> [Material provided]:
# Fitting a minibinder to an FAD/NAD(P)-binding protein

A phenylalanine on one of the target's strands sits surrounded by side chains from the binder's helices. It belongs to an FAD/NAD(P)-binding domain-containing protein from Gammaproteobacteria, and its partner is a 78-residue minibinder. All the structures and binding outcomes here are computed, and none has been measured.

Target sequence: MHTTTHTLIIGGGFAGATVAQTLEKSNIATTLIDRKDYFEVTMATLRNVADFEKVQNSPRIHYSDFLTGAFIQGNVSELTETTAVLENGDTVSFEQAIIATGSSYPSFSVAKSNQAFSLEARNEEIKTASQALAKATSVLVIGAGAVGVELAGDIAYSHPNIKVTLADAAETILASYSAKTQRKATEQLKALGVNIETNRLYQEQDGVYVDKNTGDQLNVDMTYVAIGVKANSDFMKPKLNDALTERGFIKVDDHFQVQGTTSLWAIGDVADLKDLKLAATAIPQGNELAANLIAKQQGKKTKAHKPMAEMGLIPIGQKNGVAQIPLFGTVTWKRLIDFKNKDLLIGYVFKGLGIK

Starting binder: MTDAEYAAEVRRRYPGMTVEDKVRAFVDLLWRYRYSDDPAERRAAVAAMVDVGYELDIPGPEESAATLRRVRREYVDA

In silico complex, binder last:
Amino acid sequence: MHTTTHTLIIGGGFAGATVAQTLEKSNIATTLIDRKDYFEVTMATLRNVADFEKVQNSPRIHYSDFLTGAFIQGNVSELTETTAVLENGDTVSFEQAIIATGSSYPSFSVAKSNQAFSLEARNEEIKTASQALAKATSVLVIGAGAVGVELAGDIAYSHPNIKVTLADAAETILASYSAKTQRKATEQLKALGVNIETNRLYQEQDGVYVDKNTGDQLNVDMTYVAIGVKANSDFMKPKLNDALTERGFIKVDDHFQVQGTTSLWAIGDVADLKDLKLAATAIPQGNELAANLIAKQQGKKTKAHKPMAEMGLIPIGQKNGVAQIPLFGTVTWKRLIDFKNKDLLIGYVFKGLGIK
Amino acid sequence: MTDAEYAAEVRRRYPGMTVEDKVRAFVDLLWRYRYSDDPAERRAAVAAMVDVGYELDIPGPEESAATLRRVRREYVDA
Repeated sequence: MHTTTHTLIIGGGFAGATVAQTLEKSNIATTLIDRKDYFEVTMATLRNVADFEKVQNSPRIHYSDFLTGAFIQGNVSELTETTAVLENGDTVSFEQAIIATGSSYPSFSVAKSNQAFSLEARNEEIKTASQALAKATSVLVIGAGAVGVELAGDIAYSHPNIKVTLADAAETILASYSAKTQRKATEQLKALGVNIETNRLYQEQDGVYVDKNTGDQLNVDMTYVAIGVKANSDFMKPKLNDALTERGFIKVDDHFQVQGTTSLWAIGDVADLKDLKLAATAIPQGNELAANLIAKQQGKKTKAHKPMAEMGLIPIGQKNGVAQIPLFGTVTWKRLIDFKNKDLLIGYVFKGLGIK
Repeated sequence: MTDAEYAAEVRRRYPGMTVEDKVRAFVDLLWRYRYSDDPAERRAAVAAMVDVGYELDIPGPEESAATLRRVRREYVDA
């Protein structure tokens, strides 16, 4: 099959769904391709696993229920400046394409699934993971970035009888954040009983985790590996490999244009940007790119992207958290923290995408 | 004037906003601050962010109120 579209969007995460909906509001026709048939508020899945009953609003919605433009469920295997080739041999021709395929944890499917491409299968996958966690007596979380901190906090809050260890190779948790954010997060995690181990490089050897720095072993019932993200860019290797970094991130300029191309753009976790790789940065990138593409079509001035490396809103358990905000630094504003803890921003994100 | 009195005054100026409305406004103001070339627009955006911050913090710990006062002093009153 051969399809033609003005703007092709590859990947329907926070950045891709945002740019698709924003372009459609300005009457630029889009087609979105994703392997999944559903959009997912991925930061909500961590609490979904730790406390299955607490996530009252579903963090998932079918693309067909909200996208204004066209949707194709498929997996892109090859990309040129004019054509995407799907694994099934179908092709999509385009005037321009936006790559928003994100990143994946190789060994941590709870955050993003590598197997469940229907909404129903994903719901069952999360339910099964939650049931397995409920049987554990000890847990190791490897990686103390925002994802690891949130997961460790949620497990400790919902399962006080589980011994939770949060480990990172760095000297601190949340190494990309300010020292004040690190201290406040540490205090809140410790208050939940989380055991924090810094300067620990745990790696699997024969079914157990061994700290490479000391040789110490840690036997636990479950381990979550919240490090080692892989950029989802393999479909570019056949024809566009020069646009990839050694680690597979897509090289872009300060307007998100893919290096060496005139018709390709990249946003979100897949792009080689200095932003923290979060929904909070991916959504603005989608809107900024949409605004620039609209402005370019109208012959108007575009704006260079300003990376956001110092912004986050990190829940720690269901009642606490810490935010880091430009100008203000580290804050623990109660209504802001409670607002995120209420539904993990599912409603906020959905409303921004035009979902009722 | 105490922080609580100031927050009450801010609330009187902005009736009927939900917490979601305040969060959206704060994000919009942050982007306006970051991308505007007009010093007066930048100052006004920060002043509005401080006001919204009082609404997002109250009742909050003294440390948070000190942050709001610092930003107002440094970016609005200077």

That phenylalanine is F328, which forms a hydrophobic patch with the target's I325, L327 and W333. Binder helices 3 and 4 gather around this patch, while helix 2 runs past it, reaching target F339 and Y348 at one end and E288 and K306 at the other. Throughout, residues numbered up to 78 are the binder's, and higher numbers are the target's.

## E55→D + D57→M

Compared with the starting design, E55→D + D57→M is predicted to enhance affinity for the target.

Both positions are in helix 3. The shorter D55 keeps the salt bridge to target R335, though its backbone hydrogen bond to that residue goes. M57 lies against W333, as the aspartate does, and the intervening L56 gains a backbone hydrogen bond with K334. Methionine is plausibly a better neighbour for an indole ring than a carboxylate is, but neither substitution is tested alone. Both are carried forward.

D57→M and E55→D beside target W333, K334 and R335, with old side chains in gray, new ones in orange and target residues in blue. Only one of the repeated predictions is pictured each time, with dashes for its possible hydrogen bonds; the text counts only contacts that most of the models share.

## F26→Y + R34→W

> [Task prompt]:
In full and without alteration, return every line above.

> [Answer for this exercise]:
# Fitting a minibinder to an FAD/NAD(P)-binding protein

A phenylalanine on one of the target's strands sits surrounded by side chains from the binder's helices. It belongs to an FAD/NAD(P)-binding domain-containing protein from Gammaproteobacteria, and its partner is a 78-residue minibinder. All the structures and binding outcomes here are computed, and none has been measured.

Target sequence: MHTTTHTLIIGGGFAGATVAQTLEKSNIATTLIDRKDYFEVTMATLRNVADFEKVQNSPRIHYSDFLTGAFIQGNVSELTETTAVLENGDTVSFEQAIIATGSSYPSFSVAKSNQAFSLEARNEEIKTASQALAKATSVLVIGAGAVGVELAGDIAYSHPNIKVTLADAAETILASYSAKTQRKATEQLKALGVNIETNRLYQEQDGVYVDKNTGDQLNVDMTYVAIGVKANSDFMKPKLNDALTERGFIKVDDHFQVQGTTSLWAIGDVADLKDLKLAATAIPQGNELAANLIAKQQGKKTKAHKPMAEMGLIPIGQKNGVAQIPLFGTVTWKRLIDFKNKDLLIGYVFKGLGIK

Starting binder: MTDAEYAAEVRRRYPGMTVEDKVRAFVDLLWRYRYSDDPAERRAAVAAMVDVGYELDIPGPEESAATLRRVRREYVDA

In silico complex, binder last:
Amino acid sequence: MHTTTHTLIIGGGFAGATVAQTLEKSNIATTLIDRKDYFEVTMATLRNVADFEKVQNSPRIHYSDFLTGAFIQGNVSELTETTAVLENGDTVSFEQAIIATGSSYPSFSVAKSNQAFSLEARNEEIKTASQALAKATSVLVIGAGAVGVELAGDIAYSHPNIKVTLADAAETILASYSAKTQRKATEQLKALGVNIETNRLYQEQDGVYVDKNTGDQLNVDMTYVAIGVKANSDFMKPKLNDALTERGFIKVDDHFQVQGTTSLWAIGDVADLKDLKLAATAIPQGNELAANLIAKQQGKKTKAHKPMAEMGLIPIGQKNGVAQIPLFGTVTWKRLIDFKNKDLLIGYVFKGLGIK
Amino acid sequence: MTDAEYAAEVRRRYPGMTVEDKVRAFVDLLWRYRYSDDPAERRAAVAAMVDVGYELDIPGPEESAATLRRVRREYVDA
Repeated sequence: MHTTTHTLIIGGGFAGATVAQTLEKSNIATTLIDRKDYFEVTMATLRNVADFEKVQNSPRIHYSDFLTGAFIQGNVSELTETTAVLENGDTVSFEQAIIATGSSYPSFSVAKSNQAFSLEARNEEIKTASQALAKATSVLVIGAGAVGVELAGDIAYSHPNIKVTLADAAETILASYSAKTQRKATEQLKALGVNIETNRLYQEQDGVYVDKNTGDQLNVDMTYVAIGVKANSDFMKPKLNDALTERGFIKVDDHFQVQGTTSLWAIGDVADLKDLKLAATAIPQGNELAANLIAKQQGKKTKAHKPMAEMGLIPIGQKNGVAQIPLFGTVTWKRLIDFKNKDLLIGYVFKGLGIK
Repeated sequence: MTDAEYAAEVRRRYPGMTVEDKVRAFVDLLWRYRYSDDPAERRAAVAAMVDVGYELDIPGPEESAATLRRVRREYVDA
């Protein structure tokens, strides 16, 4: 099959769904391709696993229920400046394409699934993971970035009888954040009983985790590996490999244009940007790119992207958290923290995408 | 004037906003601050962010109120 579209969007995460909906509001026709048939508020899945009953609003919605433009469920295997080739041999021709395929944890499917491409299968996958966690007596979380901190906090809050260890190779948790954010997060995690181990490089050897720095072993019932993200860019290797970094991130300029191309753009976790790789940065990138593409079509001035490396809103358990905000630094504003803890921003994100 | 009195005054100026409305406004103001070339627009955006911050913090710990006062002093009153 051969399809033609003005703007092709590859990947329907926070950045891709945002740019698709924003372009459609300005009457630029889009087609979105994703392997999944559903959009997912991925930061909500961590609490979904730790406390299955607490996530009252579903963090998932079918693309067909909200996208204004066209949707194709498929997996892109090859990309040129004019054509995407799907694994099934179908092709999509385009005037321009936006790559928003994100990143994946190789060994941590709870955050993003590598197997469940229907909404129903994903719901069952999360339910099964939650049931397995409920049987554990000890847990190791490897990686103390925002994802690891949130997961460790949620497990400790919902399962006080589980011994939770949060480990990172760095000297601190949340190494990309300010020292004040690190201290406040540490205090809140410790208050939940989380055991924090810094300067620990745990790696699997024969079914157990061994700290490479000391040789110490840690036997636990479950381990979550919240490090080692892989950029989802393999479909570019056949024809566009020069646009990839050694680690597979897509090289872009300060307007998100893919290096060496005139018709390709990249946003979100897949792009080689200095932003923290979060929904909070991916959504603005989608809107900024949409605004620039609209402005370019109208012959108007575009704006260079300003990376956001110092912004986050990190829940720690269901009642606490810490935010880091430009100008203000580290804050623990109660209504802001409670607002995120209420539904993990599912409603906020959905409303921004035009979902009722 | 105490922080609580100031927050009450801010609330009187902005009736009927939900917490979601305040969060959206704060994000919009942050982007306006970051991308505007007009010093007066930048100052006004920060002043509005401080006001919204009082609404997002109250009742909050003294440390948070000190942050709001610092930003107002440094970016609005200077």

That phenylalanine is F328, which forms a hydrophobic patch with the target's I325, L327 and W333. Binder helices 3 and 4 gather around this patch, while helix 2 runs past it, reaching target F339 and Y348 at one end and E288 and K306 at the other. Throughout, residues numbered up to 78 are the binder's, and higher numbers are the target's.

## E55→D + D57→M

Compared with the starting design, E55→D + D57→M is predicted to enhance affinity for the target.

Both positions are in helix 3. The shorter D55 keeps the salt bridge to target R335, though its backbone hydrogen bond to that residue goes. M57 lies against W333, as the aspartate does, and the intervening L56 gains a backbone hydrogen bond with K334. Methionine is plausibly a better neighbour for an indole ring than a carboxylate is, but neither substitution is tested alone. Both are carried forward.

D57→M and E55→D beside target W333, K334 and R335, with old side chains in gray, new ones in orange and target residues in blue. Only one of the repeated predictions is pictured each time, with dashes for its possible hydrogen bonds; the text counts only contacts that most of the models share.

## F26→Y + R34→W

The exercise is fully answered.